Dünyada Amerika’dan Asya’ya kadar bir çok yerde yetişen yaygın bir ot türüdür. Genellikle yetiştiği yerler; yayla,bayır,tepecik gibi yeşil ve bol çiçekli alanlardır. Altın sarısına yakın renkte çiçekler açar. Bitkinin çiçekleri temmuz-eylül döneminde belirginleşmektedir. Bitki 25 ile 60 cm’ ye kadar uzaya bilmektedir. Ülkemizde sarı kantaronun 70’e yakın türü mevcuttur. Halk arasında kan otu, yara otu, binbirdelik otu gibi isimlerle de bilinmektedir.

Orta çağdan beri Avrupa’da bu otun evlere asılarak insanları kötü ruhlardan koruyacağı inancı var olmuştur. Bizim tarihimize bakacak olursak Orta Asya’dan beri şifa olarak görüldüğünü, Osmanlı’da askerlerin savaş yaralarını tedavi etmek için kullanıldığını görmekteyiz.

İçerisinde bulunan ”Hypericin” maddesi ile doğal bir antidepresandır. Bu bilgilerin dışında sarı kantaronun faydaları saymakla bitmez.

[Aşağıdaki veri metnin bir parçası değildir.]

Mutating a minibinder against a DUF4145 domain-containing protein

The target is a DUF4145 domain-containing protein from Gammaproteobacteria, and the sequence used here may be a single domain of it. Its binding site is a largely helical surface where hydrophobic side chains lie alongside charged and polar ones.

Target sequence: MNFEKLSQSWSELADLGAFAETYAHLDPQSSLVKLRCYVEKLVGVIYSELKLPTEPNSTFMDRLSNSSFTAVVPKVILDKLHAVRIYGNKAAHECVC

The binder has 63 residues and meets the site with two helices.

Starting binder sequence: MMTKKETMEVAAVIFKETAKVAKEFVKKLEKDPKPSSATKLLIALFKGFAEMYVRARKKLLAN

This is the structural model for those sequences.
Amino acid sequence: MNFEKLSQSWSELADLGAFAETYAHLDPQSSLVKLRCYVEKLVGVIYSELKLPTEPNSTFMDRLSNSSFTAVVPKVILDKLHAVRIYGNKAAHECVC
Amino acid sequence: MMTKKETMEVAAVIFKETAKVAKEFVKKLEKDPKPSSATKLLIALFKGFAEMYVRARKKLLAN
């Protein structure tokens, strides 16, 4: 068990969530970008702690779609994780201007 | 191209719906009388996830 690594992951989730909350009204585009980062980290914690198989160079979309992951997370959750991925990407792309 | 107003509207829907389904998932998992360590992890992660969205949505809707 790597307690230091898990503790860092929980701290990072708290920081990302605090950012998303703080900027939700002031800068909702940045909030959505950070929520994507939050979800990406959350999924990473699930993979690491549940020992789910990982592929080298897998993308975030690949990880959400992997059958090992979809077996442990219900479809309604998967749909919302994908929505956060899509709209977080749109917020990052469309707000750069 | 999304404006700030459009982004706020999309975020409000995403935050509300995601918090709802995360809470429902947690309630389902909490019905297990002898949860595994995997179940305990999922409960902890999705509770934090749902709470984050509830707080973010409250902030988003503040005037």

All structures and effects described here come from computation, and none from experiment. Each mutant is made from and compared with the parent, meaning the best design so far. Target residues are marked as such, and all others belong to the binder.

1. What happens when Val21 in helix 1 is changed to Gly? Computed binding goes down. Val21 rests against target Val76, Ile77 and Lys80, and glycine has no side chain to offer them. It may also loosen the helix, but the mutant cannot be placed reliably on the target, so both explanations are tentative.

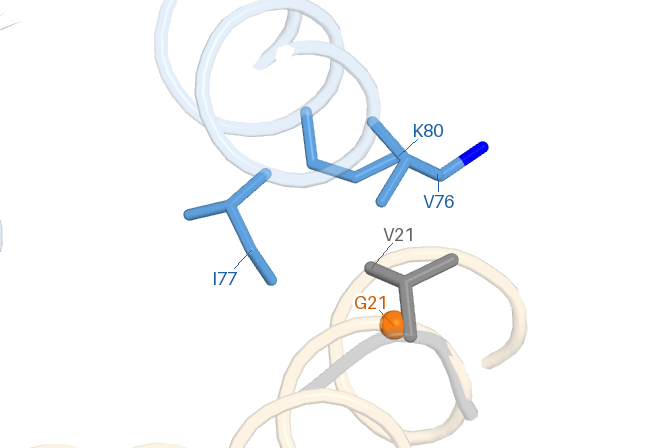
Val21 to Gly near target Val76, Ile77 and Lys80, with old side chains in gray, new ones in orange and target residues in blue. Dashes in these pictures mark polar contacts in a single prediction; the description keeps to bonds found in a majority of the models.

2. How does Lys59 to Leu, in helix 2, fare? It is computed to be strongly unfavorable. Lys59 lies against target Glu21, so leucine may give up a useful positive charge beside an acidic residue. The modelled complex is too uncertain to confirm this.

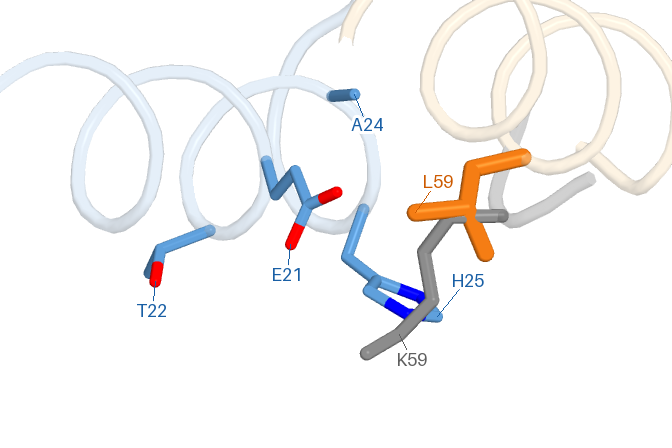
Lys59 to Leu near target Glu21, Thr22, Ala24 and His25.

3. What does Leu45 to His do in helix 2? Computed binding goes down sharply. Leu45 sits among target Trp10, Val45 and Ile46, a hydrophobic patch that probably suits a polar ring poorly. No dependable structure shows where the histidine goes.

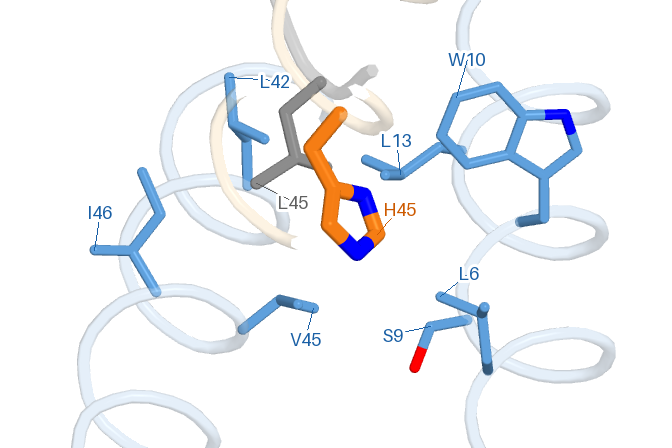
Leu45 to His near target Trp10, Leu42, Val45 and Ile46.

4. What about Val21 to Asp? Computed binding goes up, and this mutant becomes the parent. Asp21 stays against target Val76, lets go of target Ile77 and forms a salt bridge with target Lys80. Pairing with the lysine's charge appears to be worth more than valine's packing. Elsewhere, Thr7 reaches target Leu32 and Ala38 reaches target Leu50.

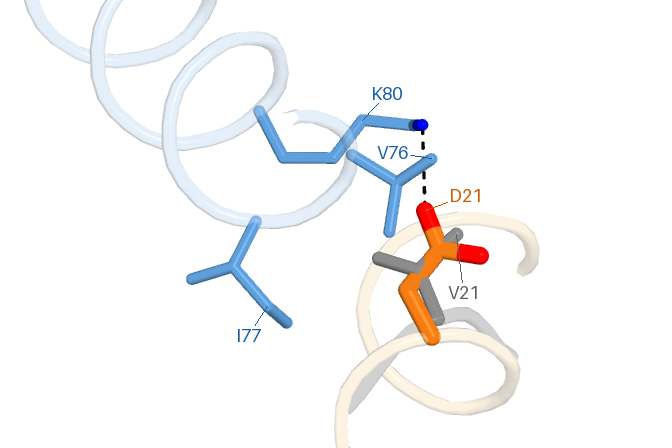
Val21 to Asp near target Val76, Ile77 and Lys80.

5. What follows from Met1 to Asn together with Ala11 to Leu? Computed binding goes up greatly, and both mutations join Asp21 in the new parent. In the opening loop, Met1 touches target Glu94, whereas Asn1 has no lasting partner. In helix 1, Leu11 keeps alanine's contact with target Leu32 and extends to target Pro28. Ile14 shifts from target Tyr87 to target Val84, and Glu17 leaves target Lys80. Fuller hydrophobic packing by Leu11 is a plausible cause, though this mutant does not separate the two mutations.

Şekil 1- Sarı Kantaron Çiçeği

Bu bilgileri sıralamak gerekirse:

  • İştah açıcıdır
  • Ateş düşürür.
  • Mide ağrısını giderir.
  • Vücut direncini arttırır.
  • Kas gevşeticidir.
  • Baş ağrısını giderir. (Şakak bölgesine bir iki damla sarı kantaron yağı sürüp masaj yapılır.)
  • Balgam ve idrar söktürür.
  • Antiseptik görevi yapar ve yaraların hızlı geçmesine yardımcı olur.
  • Yara ve yanıkların kalıcı izlerini azaltır.
  • Bağırsak solucanını dökmede yardımcı olur.
  • Sivilce tedavisinde kullanılır. (Ilık sarı kantaron çayı pamuk yardımıyla sivilceli bölgeye sürülerek temizlenir.)
  • Bel ve boyun ağrılarına iyi gelir. (Sarı kantaron yağından birkaç damla sürülerek masaj yapılır ve bölge sıcak tutulur.)
  • Panik atak,hafif ve orta dereceli depresyon tedavilerinde etkilidir.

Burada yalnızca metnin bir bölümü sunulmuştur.